1. An insulation composition comprising:

(a) a polyolefin and

(b) a 3-dimensional, cage-structured nanoparticle.

2. The insulation composition according to claim 1 wherein the polyolefin is selected from the group consisting of polyethylene homopolymers, polyethylene copolymers, ethylene/propylene rubbers, ethylene/propylene/diene monomers (EPDM), polypropylene homopolymers, polypropylene copolymers, polybutene, polybutene copolymers, and highly short chain branched α-olefin/ethylene copolymers.

3. The insulation composition according to claim 1 wherein the 3-dimensional, cage-structured nanoparticle is selected from the group consisting of polyhedral oligomeric silsesquioxanes (POSS), polyhedral oligomeric silicates (POS), and polyhedral oligomeric siloxanes.

4. The insulation composition according to claim 3 wherein the 3-dimensional, cage-structured nanoparticle is present in an amount between about 0.1 weight percent to about 40 weight percent of the total composition.

5. An electrical cable comprising one or more electrical conductors or a core of one or more electrical conductors, wherein each conductor or core being surrounded by a layer of insulation prepared from a composition comprising:

(a) a polyolefin and

(b) a 3-dimensional, cage-structured nanoparticle.
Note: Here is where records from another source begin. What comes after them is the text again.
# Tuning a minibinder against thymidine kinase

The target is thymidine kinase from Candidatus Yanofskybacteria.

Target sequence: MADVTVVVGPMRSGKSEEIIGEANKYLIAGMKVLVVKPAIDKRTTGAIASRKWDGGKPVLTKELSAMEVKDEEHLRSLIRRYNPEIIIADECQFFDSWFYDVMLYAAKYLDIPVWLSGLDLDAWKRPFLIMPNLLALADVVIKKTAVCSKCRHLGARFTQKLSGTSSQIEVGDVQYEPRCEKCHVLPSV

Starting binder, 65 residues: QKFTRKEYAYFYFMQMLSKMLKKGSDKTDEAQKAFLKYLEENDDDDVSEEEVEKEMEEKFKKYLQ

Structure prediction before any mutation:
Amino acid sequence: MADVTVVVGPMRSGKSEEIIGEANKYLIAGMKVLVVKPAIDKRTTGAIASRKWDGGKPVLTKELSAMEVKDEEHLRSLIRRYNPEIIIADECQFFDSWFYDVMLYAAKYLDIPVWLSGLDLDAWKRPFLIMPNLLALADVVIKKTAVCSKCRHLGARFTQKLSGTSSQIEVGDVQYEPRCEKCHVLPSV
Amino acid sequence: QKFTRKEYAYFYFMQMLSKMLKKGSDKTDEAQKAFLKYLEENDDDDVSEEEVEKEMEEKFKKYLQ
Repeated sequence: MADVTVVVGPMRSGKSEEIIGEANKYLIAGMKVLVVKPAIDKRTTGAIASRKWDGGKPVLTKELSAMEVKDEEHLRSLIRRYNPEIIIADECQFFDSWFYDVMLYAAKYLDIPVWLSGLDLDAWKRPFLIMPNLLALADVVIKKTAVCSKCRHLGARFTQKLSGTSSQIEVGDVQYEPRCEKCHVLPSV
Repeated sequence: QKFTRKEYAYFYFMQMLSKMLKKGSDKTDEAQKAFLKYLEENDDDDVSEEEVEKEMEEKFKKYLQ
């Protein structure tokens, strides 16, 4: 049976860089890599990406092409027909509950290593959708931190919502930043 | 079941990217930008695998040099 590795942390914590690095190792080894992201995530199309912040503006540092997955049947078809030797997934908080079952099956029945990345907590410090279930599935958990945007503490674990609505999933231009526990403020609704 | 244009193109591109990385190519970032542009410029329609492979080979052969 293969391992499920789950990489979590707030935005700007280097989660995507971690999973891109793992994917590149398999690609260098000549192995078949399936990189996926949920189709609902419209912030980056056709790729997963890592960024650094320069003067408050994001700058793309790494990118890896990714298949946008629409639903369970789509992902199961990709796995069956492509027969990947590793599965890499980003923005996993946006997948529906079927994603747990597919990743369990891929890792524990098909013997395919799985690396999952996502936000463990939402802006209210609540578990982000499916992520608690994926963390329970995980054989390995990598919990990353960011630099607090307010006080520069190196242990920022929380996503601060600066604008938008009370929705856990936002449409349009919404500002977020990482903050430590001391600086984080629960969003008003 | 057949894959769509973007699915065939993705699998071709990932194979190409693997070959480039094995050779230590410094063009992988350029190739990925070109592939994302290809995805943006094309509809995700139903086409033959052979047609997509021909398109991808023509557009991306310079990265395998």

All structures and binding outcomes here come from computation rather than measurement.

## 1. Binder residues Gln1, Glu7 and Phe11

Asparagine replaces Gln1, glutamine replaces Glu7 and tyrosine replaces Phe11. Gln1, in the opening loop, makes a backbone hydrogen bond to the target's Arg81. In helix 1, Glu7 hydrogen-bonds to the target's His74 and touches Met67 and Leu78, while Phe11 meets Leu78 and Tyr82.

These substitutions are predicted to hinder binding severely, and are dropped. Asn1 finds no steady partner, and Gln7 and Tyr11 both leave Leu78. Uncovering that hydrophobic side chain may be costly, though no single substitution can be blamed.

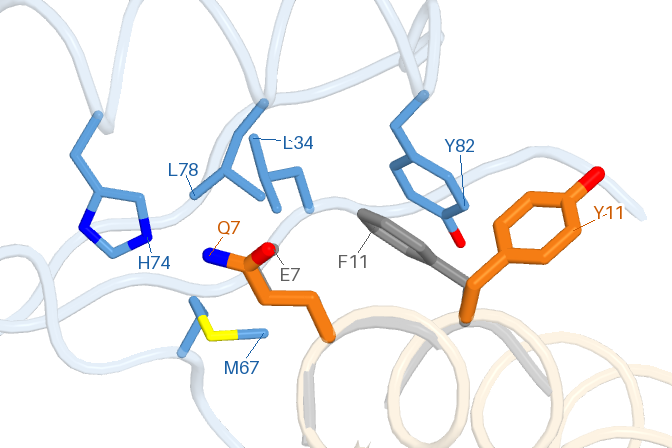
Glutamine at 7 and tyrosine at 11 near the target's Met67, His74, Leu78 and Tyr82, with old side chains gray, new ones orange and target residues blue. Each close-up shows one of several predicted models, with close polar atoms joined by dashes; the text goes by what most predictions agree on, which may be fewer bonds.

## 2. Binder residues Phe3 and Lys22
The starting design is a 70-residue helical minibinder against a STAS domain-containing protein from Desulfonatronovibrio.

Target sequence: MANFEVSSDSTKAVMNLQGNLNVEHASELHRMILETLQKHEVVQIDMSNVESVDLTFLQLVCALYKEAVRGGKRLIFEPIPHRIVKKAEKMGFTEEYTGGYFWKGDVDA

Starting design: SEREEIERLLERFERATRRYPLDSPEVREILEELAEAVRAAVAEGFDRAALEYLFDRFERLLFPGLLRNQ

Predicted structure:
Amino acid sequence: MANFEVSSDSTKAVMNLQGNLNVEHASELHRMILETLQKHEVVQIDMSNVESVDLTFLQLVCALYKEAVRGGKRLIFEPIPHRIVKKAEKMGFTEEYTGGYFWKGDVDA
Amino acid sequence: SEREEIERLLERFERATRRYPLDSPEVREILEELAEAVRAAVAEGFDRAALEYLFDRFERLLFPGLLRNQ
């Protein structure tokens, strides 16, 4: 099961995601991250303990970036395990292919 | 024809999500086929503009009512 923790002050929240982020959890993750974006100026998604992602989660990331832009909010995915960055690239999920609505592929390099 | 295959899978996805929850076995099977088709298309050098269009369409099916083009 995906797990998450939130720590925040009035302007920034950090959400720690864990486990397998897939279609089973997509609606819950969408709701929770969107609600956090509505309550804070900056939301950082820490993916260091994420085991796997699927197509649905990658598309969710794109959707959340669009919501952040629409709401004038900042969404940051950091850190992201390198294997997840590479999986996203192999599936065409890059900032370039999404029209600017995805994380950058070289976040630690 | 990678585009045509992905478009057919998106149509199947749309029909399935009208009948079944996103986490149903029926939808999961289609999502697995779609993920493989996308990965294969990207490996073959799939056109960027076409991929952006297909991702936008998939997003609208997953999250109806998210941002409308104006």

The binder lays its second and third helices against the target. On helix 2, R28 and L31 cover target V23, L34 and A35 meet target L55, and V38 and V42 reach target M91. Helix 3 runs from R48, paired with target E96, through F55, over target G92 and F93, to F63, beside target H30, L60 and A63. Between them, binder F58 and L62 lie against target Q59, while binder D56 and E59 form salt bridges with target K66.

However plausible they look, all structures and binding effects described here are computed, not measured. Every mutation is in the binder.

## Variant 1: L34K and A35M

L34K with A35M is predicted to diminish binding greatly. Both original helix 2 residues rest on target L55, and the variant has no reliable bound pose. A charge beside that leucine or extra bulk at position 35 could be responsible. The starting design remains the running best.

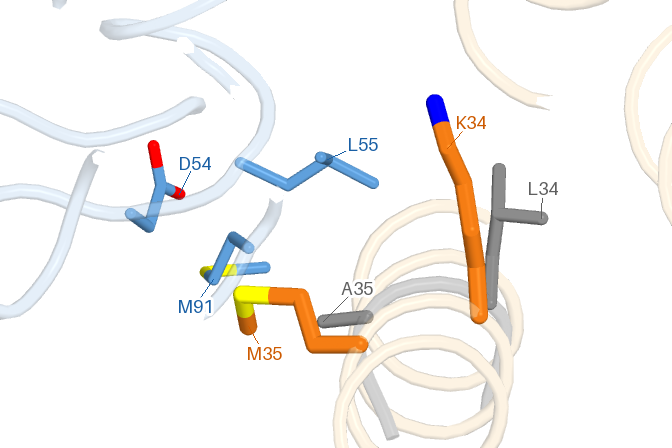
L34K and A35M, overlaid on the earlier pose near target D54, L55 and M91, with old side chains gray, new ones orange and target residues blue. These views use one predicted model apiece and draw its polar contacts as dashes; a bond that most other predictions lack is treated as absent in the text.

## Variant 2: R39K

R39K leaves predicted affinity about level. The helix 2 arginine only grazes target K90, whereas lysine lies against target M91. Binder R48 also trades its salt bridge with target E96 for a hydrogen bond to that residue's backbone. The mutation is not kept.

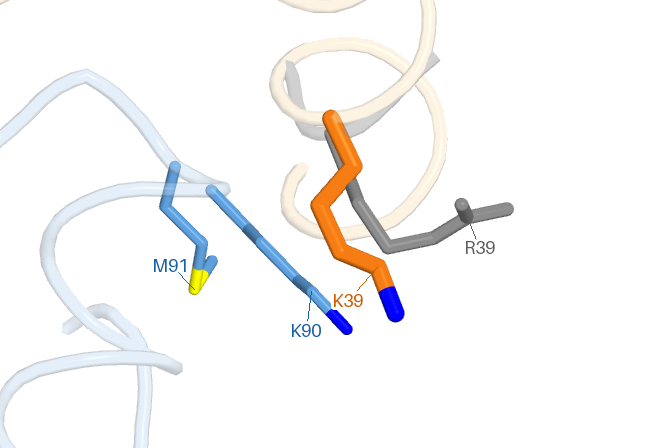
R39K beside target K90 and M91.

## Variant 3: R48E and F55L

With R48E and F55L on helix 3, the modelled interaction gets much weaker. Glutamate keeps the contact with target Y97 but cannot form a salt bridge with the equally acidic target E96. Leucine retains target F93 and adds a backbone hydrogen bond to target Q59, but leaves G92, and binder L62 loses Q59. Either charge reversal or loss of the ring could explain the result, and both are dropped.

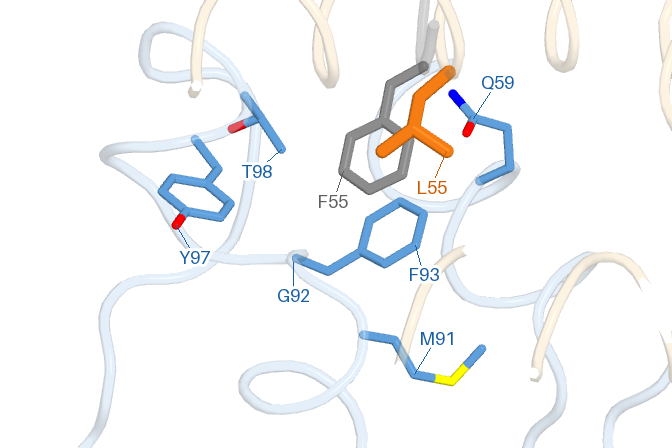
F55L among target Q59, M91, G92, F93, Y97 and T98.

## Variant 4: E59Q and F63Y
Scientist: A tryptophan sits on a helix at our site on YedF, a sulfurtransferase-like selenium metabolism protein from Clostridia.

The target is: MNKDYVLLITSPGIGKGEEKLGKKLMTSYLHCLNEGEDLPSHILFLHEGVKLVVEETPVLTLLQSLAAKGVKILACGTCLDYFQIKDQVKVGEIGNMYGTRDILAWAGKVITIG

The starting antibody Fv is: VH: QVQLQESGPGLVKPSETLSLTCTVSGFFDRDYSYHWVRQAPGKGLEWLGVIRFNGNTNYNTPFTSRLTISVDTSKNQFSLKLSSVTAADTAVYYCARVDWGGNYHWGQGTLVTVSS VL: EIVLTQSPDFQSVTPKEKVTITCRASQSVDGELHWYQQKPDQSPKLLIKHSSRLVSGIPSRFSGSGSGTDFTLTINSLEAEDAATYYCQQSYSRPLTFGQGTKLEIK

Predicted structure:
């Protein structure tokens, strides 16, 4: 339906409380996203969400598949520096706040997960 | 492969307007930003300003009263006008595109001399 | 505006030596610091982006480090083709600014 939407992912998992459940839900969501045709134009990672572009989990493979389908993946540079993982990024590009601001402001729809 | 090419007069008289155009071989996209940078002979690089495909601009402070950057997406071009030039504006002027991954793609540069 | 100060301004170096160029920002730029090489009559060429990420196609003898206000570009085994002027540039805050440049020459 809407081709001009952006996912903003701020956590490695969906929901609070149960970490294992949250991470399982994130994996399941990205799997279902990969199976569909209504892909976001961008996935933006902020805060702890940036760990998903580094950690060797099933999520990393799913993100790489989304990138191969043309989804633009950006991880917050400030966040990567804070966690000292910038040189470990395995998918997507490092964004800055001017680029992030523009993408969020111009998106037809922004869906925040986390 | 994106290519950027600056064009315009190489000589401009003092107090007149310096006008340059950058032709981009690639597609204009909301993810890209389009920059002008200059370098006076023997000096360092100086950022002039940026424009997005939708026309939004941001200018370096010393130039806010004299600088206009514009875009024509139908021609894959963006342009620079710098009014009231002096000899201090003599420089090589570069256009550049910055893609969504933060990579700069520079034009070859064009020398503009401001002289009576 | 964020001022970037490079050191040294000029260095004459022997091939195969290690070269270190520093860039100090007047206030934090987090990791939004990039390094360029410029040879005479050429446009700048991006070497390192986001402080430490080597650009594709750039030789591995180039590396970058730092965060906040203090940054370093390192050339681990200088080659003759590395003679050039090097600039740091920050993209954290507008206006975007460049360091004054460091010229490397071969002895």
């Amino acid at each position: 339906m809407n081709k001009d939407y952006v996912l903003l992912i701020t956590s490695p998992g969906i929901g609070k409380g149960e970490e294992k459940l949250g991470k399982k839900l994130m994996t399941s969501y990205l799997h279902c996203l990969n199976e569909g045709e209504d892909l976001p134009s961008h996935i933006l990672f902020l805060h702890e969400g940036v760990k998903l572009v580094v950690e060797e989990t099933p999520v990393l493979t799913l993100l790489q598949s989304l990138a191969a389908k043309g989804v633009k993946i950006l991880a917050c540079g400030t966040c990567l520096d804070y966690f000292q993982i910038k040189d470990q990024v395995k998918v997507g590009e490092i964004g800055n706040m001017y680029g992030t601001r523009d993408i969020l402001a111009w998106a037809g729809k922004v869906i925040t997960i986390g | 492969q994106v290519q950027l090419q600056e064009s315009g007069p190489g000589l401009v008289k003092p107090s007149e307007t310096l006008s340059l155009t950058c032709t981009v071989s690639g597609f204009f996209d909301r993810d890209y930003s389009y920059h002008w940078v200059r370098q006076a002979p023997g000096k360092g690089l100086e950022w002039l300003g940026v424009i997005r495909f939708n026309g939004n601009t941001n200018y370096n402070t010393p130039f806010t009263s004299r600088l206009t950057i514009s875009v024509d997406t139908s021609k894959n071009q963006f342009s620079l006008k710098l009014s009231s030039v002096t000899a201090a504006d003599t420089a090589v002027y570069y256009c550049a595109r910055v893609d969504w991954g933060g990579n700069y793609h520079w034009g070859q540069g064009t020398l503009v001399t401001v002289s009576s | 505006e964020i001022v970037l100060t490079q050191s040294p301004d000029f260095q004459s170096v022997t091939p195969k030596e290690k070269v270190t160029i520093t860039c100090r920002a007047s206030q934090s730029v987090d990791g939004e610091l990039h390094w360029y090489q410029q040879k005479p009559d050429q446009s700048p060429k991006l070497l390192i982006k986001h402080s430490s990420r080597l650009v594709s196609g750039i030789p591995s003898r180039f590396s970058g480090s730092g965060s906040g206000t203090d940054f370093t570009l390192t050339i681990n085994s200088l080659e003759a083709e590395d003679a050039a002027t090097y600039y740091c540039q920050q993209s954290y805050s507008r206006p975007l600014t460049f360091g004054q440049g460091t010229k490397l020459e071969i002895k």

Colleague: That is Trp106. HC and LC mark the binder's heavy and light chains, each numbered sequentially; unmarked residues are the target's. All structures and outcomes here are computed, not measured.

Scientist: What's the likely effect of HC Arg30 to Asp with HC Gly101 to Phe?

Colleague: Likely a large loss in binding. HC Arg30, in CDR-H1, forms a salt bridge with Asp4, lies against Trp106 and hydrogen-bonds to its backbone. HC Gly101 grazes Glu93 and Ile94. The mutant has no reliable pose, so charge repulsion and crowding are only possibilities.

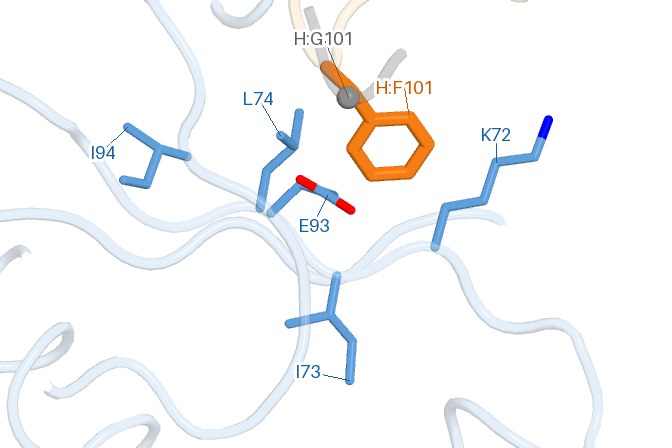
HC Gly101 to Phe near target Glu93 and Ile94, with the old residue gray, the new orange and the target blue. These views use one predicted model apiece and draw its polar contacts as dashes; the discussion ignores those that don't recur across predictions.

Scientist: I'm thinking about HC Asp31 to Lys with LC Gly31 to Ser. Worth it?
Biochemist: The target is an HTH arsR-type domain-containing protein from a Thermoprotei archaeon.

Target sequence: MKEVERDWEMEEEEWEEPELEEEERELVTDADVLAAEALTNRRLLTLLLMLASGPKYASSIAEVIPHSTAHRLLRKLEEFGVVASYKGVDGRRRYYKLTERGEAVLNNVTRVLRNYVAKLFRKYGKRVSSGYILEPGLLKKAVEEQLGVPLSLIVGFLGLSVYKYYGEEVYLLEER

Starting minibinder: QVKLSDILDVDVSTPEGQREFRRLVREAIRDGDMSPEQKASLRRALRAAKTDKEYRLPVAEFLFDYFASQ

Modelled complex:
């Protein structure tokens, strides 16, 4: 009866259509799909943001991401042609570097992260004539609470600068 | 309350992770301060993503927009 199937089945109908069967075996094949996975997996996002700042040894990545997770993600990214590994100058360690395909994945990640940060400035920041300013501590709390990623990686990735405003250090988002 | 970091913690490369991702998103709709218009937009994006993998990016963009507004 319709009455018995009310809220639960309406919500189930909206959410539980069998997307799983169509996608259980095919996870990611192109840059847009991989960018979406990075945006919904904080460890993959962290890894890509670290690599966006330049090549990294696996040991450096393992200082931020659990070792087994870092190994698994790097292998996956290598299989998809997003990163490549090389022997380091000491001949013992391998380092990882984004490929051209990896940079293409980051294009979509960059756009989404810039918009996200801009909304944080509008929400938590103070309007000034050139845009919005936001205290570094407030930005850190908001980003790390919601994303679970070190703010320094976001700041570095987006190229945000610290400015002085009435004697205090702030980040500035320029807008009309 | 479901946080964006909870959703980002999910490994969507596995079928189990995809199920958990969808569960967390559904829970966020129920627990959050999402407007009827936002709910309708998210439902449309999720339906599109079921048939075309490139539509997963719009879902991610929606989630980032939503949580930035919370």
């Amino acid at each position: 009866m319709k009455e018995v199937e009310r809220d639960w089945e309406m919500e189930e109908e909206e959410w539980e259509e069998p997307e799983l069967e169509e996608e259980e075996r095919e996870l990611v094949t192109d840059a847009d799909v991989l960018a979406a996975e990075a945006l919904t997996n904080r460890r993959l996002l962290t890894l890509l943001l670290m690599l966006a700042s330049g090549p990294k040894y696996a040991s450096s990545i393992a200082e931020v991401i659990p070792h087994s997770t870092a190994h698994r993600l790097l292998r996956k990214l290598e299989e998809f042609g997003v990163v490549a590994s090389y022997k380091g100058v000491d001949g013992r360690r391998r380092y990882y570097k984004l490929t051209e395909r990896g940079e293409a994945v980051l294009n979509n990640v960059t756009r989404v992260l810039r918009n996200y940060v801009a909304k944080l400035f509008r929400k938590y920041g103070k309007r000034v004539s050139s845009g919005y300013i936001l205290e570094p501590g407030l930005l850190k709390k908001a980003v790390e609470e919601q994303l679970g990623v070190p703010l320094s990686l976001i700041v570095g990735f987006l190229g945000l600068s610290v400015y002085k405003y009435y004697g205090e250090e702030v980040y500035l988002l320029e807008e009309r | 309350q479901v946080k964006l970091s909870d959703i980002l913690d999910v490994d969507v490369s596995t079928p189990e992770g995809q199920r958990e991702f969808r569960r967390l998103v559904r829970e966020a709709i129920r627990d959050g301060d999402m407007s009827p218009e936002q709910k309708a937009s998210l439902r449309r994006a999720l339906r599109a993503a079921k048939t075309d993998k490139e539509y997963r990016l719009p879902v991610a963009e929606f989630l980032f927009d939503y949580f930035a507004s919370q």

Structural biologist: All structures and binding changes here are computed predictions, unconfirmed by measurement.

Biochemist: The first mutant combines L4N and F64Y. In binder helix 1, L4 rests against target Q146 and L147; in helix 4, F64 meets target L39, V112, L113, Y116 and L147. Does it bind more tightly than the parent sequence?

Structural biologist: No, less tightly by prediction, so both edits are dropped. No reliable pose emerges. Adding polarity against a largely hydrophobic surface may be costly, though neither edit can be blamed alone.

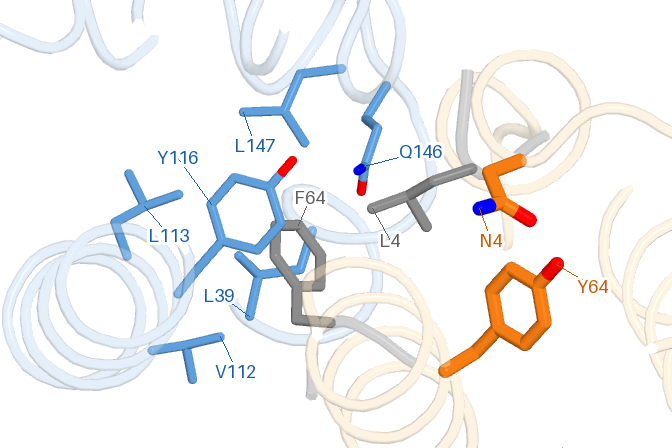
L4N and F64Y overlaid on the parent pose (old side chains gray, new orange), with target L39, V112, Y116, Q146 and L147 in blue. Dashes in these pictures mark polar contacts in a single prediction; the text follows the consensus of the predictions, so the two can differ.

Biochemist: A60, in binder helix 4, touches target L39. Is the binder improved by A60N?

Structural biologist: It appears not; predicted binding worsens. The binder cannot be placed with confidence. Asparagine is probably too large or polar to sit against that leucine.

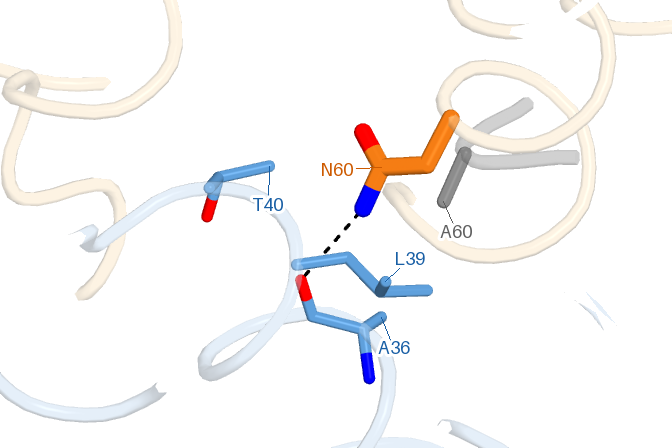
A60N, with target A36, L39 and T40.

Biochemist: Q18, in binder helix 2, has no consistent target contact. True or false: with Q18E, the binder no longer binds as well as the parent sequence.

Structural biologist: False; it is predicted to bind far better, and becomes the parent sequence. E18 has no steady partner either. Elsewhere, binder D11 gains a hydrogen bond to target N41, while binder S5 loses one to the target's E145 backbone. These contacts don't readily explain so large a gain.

6. The electrical cable according to claim 5 wherein the polyolefin is selected from the group consisting of polyethylene homopolymers, polyethylene copolymers, ethylene/propylene rubbers, ethylene/propylene/diene monomers (EPDM), polypropylene homopolymers, polypropylene copolymers, polybutene, polybutene copolymers, and highly short chain branched α-olefin/ethylene copolymers.

7. The electrical cable according to claim 5 wherein the 3-dimensional, cage-structured nanoparticle is selected from the group consisting of polyhedral oligomeric silsesquioxanes (POSS), polyhedral oligomeric silicates (POS), and polyhedral oligomeric siloxanes.